In February 2014 famed science advocate Bill Nye debated creation science advocate Ken Ham. They got together for a couple hours and threw point and counterpoint back and forth in an attempt to establish which position is correct. They wanted, each of them, to prove that they possessed the right answer. In some ways it doesn’t matter much what the questions were. They just wanted to be right.
Nye kept pointing to observations about the age of the earth that contradicted Ham’s young-earth theories. Ham repeatedly rebutted with the quotation of scripture. Neither one of them changed their positions and most of the people who viewed the debate came away thinking the same thing as they did when the debate started.
So what’s the point?
David, king of Israel, was a songwriter. He may have even been as prolific as Neil Diamond. David primarily wrote songs that were his prayers. Those songs, along with songs from other people in the history of Israel, were collected into a prayer/song book called the Psalms. Some of the psalms are declarations of the way the world works. Other psalms are pleading questions to God, trying to figure out where it all went wrong. And other psalms are like emerging from a mist to see clearly again.
But all the psalms are concerned with meaning. There’s a difference between meaning and answers. Another way to talk about it is the difference between wisdom and knowledge.
Both knowledge and answers are, usually, static. The answer is or it isn’t. It’s right or it’s wrong. You have knowledge or you don’t. If I ask how far it is from Portland, Oregon to Cork, Ireland there is a specific, unchangeable answer. Once you have that knowledge you have it and you don’t need to figure it out again (yes, I know the movement of the tectonic plates means that the distance is changing all the time, stay with me, I’m trying to make a point here).
Nye tried to use his answers -- observations about nature -- to answer Ham’s questions. Ham tried to use his answers -- an understanding of the bible -- to answer Nye’s questions. Neither one of them made headway because their answers and questions weren’t lined up with each other. The absurdist fiction example of this is from the book A Hitchhiker’s Guide to the Galaxy where a computer is constructed to determine the “The Answer to the Ultimate Question of Life, the Universe, and Everything.” Which is, of course, 42. Unfortunately they forgot to ask it the question for which 42 is the answer.

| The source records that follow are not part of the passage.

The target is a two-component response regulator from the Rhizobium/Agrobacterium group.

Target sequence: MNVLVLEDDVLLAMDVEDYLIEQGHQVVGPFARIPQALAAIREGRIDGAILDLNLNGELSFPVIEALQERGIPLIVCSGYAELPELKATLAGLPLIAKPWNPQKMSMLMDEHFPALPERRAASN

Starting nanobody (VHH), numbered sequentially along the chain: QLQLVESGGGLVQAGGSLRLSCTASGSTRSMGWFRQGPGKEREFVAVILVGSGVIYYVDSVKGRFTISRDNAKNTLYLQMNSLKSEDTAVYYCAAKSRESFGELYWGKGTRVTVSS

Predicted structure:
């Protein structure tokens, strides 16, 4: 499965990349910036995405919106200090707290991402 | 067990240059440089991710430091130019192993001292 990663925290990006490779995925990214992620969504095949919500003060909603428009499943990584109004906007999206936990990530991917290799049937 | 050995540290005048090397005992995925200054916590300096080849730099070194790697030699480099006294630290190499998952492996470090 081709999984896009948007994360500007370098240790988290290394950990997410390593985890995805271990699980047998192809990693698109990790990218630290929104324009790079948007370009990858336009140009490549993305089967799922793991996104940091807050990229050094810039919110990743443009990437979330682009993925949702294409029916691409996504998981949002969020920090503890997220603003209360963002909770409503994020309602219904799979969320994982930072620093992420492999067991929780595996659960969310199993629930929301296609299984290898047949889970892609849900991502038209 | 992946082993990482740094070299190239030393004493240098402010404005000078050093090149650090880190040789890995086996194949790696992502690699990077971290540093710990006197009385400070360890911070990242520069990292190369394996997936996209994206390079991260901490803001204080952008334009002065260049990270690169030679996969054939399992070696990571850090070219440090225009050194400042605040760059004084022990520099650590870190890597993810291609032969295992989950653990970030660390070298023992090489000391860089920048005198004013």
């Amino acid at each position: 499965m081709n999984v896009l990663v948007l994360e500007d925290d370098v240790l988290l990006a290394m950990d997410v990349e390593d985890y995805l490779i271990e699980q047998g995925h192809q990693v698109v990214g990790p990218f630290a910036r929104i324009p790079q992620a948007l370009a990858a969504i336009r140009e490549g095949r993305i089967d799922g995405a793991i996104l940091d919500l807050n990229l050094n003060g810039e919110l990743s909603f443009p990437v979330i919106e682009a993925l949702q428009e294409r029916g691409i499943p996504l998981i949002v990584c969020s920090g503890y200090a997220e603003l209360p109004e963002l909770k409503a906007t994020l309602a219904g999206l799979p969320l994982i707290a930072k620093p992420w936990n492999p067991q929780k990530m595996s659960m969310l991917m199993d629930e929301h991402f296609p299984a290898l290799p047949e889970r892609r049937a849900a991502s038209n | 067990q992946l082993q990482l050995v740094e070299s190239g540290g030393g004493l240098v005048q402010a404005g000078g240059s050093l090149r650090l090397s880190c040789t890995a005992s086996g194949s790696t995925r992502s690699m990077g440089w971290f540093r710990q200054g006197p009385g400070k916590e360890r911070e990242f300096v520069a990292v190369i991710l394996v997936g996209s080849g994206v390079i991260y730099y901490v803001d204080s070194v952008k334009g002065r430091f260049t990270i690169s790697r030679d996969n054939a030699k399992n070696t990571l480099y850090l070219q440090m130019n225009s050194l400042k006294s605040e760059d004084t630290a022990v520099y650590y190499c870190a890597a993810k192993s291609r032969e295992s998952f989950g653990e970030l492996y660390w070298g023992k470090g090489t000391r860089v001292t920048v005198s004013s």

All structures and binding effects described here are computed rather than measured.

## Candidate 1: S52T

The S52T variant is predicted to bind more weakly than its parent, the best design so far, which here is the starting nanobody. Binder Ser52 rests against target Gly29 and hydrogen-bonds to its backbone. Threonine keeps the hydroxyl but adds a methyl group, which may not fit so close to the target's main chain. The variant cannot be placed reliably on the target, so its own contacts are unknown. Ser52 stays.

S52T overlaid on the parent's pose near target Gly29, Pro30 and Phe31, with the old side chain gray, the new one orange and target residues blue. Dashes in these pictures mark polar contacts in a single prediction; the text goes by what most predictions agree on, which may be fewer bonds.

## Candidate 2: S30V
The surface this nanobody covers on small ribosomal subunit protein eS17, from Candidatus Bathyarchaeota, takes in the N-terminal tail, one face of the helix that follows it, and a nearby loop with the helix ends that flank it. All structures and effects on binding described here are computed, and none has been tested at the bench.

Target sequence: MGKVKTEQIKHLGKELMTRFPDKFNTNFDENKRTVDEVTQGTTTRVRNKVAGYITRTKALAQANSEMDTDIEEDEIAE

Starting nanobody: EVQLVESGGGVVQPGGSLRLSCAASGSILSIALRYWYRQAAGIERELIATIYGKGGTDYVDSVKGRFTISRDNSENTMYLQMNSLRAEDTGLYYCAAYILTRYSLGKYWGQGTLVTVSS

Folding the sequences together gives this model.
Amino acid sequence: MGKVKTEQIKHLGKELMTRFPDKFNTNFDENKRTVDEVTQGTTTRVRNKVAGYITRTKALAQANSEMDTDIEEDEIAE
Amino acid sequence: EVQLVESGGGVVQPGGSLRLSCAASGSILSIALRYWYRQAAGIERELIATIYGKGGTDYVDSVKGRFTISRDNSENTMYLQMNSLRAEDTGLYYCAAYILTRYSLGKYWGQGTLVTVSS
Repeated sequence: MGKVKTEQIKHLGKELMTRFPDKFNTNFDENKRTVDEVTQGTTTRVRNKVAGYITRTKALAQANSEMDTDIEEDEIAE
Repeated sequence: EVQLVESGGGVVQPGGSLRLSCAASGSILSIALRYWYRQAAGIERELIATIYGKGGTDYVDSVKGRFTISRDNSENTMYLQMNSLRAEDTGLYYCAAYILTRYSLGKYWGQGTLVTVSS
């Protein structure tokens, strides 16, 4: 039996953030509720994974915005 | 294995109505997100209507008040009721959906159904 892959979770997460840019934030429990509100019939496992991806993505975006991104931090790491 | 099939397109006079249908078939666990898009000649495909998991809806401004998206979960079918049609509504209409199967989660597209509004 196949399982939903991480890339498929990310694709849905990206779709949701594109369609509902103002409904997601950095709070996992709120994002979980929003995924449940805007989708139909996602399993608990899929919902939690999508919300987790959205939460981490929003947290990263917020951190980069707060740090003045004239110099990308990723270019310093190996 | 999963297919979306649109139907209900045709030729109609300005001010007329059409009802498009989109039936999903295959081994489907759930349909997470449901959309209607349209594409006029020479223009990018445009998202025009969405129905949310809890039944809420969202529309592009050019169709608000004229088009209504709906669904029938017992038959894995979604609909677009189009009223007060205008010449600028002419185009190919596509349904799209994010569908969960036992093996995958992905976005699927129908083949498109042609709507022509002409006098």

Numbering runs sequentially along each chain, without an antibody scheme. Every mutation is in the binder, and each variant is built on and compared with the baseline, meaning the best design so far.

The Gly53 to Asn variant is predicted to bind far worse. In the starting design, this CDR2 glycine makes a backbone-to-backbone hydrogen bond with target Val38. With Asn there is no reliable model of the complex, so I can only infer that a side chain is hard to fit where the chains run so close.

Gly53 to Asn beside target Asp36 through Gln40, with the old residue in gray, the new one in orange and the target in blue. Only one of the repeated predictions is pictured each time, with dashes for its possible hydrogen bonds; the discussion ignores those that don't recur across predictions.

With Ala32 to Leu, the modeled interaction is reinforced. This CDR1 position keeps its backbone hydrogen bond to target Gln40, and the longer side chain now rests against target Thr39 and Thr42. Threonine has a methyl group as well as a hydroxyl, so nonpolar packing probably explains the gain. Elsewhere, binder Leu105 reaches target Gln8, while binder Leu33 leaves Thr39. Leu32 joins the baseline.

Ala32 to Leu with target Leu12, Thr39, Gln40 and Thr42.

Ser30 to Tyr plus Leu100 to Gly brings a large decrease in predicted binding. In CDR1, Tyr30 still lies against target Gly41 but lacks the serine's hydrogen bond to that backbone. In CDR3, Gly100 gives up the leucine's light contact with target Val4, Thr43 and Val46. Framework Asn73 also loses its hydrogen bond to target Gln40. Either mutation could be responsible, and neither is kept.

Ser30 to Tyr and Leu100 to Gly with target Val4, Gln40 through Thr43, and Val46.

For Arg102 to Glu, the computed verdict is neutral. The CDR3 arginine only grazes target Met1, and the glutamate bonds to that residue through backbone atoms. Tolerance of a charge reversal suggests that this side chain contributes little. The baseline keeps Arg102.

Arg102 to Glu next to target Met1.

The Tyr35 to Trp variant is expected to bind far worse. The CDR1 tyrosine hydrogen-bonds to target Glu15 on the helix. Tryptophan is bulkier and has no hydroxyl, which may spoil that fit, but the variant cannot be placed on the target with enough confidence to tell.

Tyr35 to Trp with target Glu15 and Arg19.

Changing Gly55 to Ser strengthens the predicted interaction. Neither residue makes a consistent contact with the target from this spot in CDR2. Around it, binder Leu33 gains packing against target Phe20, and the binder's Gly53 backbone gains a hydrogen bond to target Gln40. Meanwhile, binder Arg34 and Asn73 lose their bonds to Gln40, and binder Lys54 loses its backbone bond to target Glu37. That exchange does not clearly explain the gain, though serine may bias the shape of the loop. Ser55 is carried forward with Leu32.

Meaning, on the other hand, is connective. Meaning takes answers and puts them together in a new and creative way. An answer is like a Lego brick, meaning is the castle made from all the bricks you’ve pilfered from myriad Lego sets. My castle has a rocket launcher.
So how do Legos and A Hitchhiker’s Guide connect with David and the Psalms? I’m glad you asked.
David had some rough patches in his life. There was the time when his friend, the king, tried to murder him (there were several of those). There was the time he had to hide among his enemies and pretend to be insane so the king didn’t murder him. There was the time when committed adultery and murdered his friend, and there was the time when his son deposed him as king and publicly humiliated him. There was a lot more that happened, but that’s enough to know that David had some bad stuff happen to him.
The answers to all of the things that happened to David are available. Saul was angry, the Philistines wouldn’t harm an insane person, blah, blah, blah. Those answers didn’t really help David, in the end. They didn’t give him a better path forward. They only helped to describe the past, not move forward into the future.
Answers are helpful and a necessary step in processing through questions, but they aren’t the final step. Answers are limited. Meaning, however, can go beyond the immediate question and look to the future. Meaning doesn’t describe the past, it gives purpose to it.
If you think of David’s most famous song-prayer, the 23rd Psalm, it doesn’t give answers. It doesn’t explain how God will provide, it doesn’t give reasons for trusting God, it doesn’t show how faith is supposed to help in the midst of the worst life has to offer. But it has been one of the most comforting and helpful pieces of literature in history.
Meaning is more than a pile of individual answers. It’s taking those answers and seeing the pattern behind them. It’s using that pattern to move forward.
Discussion:
Did you ever play with Legos growing up (or yesterday)? How do you like to play with them?
Do you think debates are helpful? In what way?
What has helped you to find answers? In general? In the bible?
What has helped you to find meaning? In general? In the bible?
Do you think answers or meaning are more important? Why?